When it's quite apparent marriage is not the answer for a
couple, he has turned them down before.
The Reverend jokes around at the Dost's wedding rehearsal
Then there
are those he does marry, only to see the marriage end in divorce.
He keeps track of them, in fact. He has a 40 percent divorce
rate.
"I'm
better than the national average," he says. "Actually,
I'm not better. My couples are."
He used
to take the divorces of couples he married personally. He
saw them as failures. He has since changed his outlook.
Now he
sees himself a communicator. His responsibility is to communicate
truths regarding more than marriage, but life and family as
well.
"A
lot of couples think that having kids is no big deal when
it's a huge deal," he says, noting many of the couples
he has married have divorced and now are more concerned about
blending than creating families.
Rehnberg
will offer his insights before and after weddings, as couples
often turn to him for advice and counseling down the line.
Unfortunately, he says, he often is sought too late in the
game.
"If
I get a phone call, the bride and groom are hoping I can save
their marriage from divorce. By the time they call me, I'm
the last resort."
Weddings,
marriage and family counseling and, of course, standup comedy
aren't the only services "Rent a Rev" Rehnberg offers.

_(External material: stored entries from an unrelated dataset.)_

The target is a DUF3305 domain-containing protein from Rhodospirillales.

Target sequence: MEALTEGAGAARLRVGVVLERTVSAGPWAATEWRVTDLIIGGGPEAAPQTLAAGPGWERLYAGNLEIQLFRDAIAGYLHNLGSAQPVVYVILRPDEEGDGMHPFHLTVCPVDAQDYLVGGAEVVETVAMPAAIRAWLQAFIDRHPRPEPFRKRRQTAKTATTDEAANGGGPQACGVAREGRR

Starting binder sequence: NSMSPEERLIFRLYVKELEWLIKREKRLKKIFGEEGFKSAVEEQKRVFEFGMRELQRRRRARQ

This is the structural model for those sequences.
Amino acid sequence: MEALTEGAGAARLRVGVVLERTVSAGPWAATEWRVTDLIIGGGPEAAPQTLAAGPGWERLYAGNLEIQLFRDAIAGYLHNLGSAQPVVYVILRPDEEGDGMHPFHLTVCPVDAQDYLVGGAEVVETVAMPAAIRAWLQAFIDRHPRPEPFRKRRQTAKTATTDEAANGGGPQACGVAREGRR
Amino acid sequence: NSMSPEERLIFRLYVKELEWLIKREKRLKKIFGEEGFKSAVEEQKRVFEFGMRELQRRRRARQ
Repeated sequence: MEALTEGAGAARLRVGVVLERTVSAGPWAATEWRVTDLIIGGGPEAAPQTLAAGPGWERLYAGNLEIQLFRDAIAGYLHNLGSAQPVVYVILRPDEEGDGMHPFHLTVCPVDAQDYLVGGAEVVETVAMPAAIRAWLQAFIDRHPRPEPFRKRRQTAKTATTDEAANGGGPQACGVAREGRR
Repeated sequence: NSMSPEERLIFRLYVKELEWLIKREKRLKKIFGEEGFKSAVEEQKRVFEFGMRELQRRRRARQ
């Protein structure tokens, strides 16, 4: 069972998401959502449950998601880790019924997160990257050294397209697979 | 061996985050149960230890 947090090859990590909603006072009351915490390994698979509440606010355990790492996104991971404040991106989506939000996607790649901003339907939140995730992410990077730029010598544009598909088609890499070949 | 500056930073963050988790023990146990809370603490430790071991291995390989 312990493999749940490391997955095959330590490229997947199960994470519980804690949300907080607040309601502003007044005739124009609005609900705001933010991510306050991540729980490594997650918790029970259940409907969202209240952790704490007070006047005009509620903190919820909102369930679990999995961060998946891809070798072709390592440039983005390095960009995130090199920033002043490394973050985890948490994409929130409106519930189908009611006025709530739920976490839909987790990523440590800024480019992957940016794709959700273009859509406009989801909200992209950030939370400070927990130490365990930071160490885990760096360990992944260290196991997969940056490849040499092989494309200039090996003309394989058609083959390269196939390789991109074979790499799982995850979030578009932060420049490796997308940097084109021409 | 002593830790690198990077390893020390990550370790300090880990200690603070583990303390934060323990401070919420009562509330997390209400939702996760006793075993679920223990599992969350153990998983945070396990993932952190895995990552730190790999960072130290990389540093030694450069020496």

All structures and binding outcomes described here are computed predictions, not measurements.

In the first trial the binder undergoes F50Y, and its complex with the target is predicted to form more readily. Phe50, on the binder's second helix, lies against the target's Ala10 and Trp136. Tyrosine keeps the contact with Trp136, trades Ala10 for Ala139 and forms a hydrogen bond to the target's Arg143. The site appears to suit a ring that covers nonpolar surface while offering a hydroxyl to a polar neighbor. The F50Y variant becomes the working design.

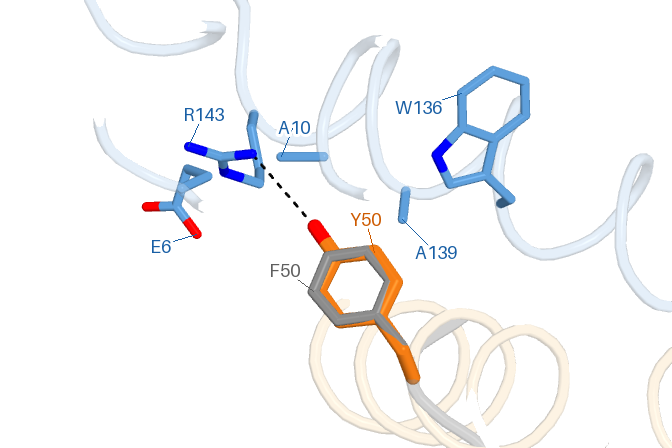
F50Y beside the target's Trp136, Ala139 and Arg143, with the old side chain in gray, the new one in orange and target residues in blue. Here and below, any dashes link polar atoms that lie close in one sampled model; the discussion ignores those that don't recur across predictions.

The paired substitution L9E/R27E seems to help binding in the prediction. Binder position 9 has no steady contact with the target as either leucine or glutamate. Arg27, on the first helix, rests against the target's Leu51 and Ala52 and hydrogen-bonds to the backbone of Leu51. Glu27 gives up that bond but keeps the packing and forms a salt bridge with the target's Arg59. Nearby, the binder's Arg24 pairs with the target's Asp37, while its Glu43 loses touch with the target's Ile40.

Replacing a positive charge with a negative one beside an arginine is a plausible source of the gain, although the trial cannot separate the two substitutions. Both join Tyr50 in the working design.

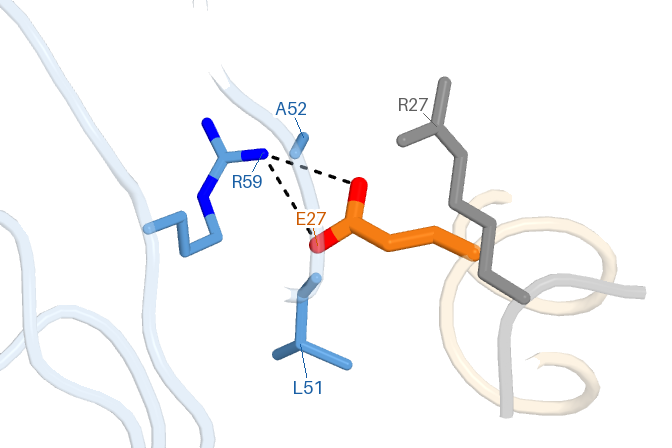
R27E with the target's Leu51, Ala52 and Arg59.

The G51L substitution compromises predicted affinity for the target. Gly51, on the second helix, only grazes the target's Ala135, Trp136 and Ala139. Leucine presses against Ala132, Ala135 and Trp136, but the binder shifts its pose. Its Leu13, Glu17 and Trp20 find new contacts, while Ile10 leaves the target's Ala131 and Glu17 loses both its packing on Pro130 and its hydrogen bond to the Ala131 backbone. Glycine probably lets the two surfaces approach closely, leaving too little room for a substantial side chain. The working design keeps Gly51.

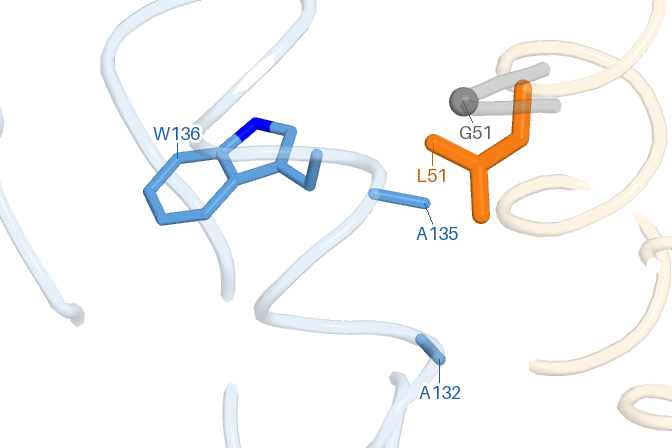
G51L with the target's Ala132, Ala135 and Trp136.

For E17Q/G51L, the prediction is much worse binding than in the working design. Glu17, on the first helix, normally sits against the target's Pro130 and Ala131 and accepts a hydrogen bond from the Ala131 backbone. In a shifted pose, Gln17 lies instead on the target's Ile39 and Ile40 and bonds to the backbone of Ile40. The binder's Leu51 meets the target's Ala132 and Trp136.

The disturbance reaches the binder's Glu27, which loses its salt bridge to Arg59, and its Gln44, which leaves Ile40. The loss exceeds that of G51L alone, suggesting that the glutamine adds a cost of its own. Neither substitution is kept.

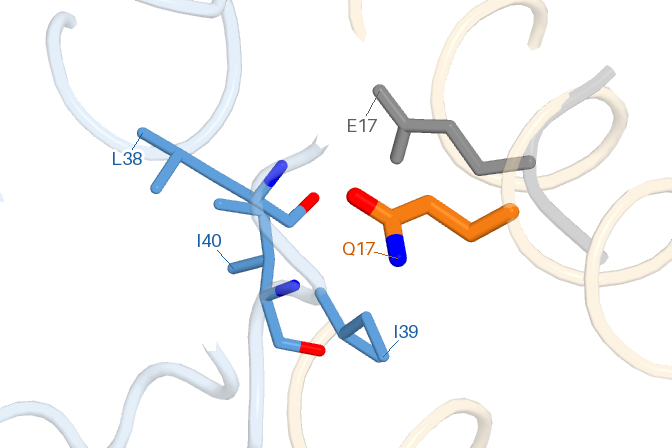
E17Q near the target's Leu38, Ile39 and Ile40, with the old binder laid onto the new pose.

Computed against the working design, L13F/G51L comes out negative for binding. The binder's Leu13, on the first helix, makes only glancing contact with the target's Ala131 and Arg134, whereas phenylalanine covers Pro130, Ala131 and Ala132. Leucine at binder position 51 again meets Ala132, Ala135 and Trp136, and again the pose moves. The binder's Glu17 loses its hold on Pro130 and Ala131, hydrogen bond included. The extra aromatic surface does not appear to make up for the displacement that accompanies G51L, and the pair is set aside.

He performs baptisms, baby dedications, house blessings and
funerals.
"I've
buried several grandmothers that were smitten by me at weddings,
and I've also buried children of people that I've married,"
he says.
He said
he basically is invited to involve himself in the lives of
people in a pastoral way without being a pastor, which is
a job he doesn't miss.
"I,
frankly, get to jump in in the special times when the church
can't or won't go," Rehnberg says. "I get to fulfill
that which would be left as a vacuum."